DESCRIPTION (provided by applicant): Diabetic nephropathy is the leading cause of end-stage renal disease in the United States. Hyperglycemia has been recognized as a major risk factor in the development and progression of diabetic nephropathy. Hyperglycemia-induced increase in proximal tubule (PT) Na+ retention has been shown in diabetic patients and in animal models of diabetes. This enhanced Na+ reabsorption may play a role in the development of hypertension, which is an additional contributing factor in the development of diabetic nephropathy and the end stage renal disease. A role for a PT sodium-glucose cotransporter (SGLT) in hyperglycemia-induced increased sodium retention has been suggested but this transporter has not yet been identified. Kidney expresses SGLT1 and SGLT2 on the apical side of the PT cells. These proteins play crucial roles in sodium-dependent uptake of glucose from the glomerular filtrate. SGLT3 mRNA has been found in the human kidney carcinoma cells and in the pig kidney. When over-expressed in Xenopus oocytes, human SGLT3 did not transport glucose but in response to glucose, it mediated inward flux of sodium. Mouse has two genes encoding SGLT3a and 3b and we have shown that their mRNAs were expressed in the kidney and in the cultured kidney cells from mouse. We also showed while mRNA levels of SGLT3s in cultured mouse primary kidney cells exposed to cadmium were several folds higher than in their levels in untreated cells, the sodium-dependent uptake of glucose in Cd-treated cells had decreased supporting that SGLT3 is not a glucose transporter. Based on the above and additional preliminary studies with the potent agonist of SGLT3, deoxynojirimycin (DNJ), we hypothesize that kidney SGLT3 serves as a novel glucose-stimulated Na+ transporter in the PT that may play role in hyperglycemia-induced Na+ retention in diabetes. To test our hypothesis, we propose: (1) To localize the SGLT3 protein in human and mouse kidneys, (2) To determine the role of SGLT3 in glucose-mediated Na+ uptake in PT cells in vitro, (3) To determine the role of SGLT3 in hyperglycemia-mediated PT Na+ reabsorption in vivo. The proposed in vitro and in vivo studies are designed to investigate the role of SGLT3 as a novel glucose-stimulated Na+ transporter that may play role in the enhanced Na+ reabsorption in diabetes.
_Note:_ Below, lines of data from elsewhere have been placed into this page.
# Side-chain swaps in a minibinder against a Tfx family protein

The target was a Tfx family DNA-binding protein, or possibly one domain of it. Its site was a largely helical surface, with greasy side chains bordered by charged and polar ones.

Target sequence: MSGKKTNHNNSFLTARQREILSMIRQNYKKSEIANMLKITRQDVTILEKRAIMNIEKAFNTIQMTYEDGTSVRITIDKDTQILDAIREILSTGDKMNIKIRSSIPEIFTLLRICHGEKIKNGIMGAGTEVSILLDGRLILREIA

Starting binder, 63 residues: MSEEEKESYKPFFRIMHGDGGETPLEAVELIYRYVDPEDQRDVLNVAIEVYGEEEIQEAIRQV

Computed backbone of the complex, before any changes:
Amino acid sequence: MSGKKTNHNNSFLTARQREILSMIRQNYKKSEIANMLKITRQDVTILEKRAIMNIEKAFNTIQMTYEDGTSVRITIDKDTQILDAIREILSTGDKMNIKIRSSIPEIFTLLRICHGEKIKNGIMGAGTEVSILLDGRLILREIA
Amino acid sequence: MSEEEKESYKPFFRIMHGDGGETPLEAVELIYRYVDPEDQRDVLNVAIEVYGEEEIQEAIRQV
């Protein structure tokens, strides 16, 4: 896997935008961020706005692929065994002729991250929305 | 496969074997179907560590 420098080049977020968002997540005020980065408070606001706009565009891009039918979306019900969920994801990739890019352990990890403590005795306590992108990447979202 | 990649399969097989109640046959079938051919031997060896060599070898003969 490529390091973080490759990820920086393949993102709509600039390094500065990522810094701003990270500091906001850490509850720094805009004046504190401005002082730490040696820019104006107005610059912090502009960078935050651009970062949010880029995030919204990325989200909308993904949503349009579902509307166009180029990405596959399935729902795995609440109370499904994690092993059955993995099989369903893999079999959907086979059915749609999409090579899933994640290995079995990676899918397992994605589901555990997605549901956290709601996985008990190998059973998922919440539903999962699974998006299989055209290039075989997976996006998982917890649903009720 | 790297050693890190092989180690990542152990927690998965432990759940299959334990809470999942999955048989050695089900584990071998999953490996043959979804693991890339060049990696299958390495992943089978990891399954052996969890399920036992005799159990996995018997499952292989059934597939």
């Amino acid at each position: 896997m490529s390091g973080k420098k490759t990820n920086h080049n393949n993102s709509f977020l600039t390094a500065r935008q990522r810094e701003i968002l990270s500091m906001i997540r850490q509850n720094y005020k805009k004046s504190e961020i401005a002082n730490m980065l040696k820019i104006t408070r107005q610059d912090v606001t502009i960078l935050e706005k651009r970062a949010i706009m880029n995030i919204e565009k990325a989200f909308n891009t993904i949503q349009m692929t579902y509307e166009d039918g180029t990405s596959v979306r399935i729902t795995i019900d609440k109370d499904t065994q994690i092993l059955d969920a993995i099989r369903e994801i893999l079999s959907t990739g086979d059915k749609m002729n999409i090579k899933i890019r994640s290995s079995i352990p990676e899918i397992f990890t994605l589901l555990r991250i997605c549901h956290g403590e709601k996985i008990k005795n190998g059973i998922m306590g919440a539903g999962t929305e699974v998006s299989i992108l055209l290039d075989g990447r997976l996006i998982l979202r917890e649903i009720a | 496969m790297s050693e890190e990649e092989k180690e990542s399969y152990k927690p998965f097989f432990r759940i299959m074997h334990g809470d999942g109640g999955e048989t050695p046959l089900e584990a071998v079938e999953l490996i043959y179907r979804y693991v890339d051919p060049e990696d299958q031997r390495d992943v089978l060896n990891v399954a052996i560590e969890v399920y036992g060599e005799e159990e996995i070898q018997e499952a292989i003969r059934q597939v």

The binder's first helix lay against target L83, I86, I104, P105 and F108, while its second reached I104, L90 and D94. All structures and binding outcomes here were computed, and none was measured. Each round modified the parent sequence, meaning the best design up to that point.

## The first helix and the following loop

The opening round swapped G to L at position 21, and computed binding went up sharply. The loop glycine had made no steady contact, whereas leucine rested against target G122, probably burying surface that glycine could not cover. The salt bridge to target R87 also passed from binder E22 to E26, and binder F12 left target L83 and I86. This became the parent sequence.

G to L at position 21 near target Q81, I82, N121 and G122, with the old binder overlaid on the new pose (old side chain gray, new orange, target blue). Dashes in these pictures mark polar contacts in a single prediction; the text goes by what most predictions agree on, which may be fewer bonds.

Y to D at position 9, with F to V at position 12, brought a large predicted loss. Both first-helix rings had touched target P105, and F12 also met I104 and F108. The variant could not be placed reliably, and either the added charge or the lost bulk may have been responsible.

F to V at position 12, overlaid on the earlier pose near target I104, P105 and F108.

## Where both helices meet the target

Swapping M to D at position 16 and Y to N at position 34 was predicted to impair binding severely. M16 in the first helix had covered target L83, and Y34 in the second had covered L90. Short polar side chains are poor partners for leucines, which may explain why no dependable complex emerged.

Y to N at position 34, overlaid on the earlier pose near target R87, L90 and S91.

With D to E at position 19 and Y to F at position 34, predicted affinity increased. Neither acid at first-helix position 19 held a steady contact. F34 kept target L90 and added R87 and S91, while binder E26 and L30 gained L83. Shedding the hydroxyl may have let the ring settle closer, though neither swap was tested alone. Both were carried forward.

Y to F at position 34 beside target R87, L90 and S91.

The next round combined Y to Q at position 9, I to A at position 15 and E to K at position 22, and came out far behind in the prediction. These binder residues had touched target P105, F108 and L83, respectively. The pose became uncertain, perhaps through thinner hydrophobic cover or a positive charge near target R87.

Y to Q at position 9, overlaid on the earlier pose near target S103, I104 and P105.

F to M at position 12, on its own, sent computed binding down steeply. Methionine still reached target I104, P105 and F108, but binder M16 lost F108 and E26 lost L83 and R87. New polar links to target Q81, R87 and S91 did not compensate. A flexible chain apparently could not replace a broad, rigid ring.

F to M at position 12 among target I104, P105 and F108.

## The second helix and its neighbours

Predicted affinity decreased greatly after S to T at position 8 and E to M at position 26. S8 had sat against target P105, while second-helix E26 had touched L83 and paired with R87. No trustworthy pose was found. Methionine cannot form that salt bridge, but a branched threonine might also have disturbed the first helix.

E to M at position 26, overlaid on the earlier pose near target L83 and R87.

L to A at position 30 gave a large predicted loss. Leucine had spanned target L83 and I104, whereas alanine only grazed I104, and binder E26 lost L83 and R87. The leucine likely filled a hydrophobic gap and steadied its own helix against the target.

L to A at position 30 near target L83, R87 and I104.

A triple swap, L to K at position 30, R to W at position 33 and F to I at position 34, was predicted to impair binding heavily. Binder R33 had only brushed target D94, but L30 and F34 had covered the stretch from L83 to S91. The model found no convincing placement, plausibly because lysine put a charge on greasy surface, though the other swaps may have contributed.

描述（由申请人提供）：糖尿病肾病是美国终末期肾病的主要原因。高血压已被认为是糖尿病肾病发展和进展的主要危险因素。在糖尿病患者和糖尿病动物模型中已显示高血糖诱导的近端小管（PT）Na+潴留增加。这种增强的Na+重吸收可能在高血压的发展中起作用，高血压是糖尿病肾病和终末期肾病发展的另一个促成因素。PT钠-葡萄糖协同转运蛋白（SGLT）在高血糖诱导的钠潴留增加中的作用已被提出，但该转运蛋白尚未确定。肾脏在PT细胞的顶侧表达SGLT 1和SGLT 2。这些蛋白质在钠依赖性地从肾小球滤液摄取葡萄糖中起关键作用。SGLT 3 mRNA已在人肾癌细胞和猪肾脏中发现。当在非洲爪蟾卵母细胞中过度表达时，人SGLT 3不转运葡萄糖，但响应于葡萄糖，它介导钠的向内流动。小鼠有两个编码SGLT 3a和3b的基因，我们已经证明它们的mRNA在小鼠肾脏和培养的肾细胞中表达。我们还发现，虽然暴露于镉的培养小鼠原代肾细胞中SGLT 3s的mRNA水平比未处理细胞中的水平高出数倍，但镉处理细胞中葡萄糖的钠依赖性摄取降低，这支持SGLT 3不是葡萄糖转运蛋白。基于上述和SGLT 3强效激动剂脱氧野尻霉素（DNJ）的其他初步研究，我们假设肾脏SGLT 3作为PT中的新型葡萄糖刺激Na+转运蛋白，可能在糖尿病高血糖诱导的Na+潴留中发挥作用。为了验证我们的假设，我们提出：（1）在人和小鼠肾脏中定位SGLT 3蛋白，（2）确定SGLT 3在体外葡萄糖介导的PT细胞Na+摄取中的作用，（3）确定SGLT 3在体内高血糖介导的PT Na+重吸收中的作用。拟定的体外和体内研究旨在研究SGLT 3作为一种新型葡萄糖刺激的Na+转运蛋白的作用，该转运蛋白可能在糖尿病Na+重吸收增强中发挥作用。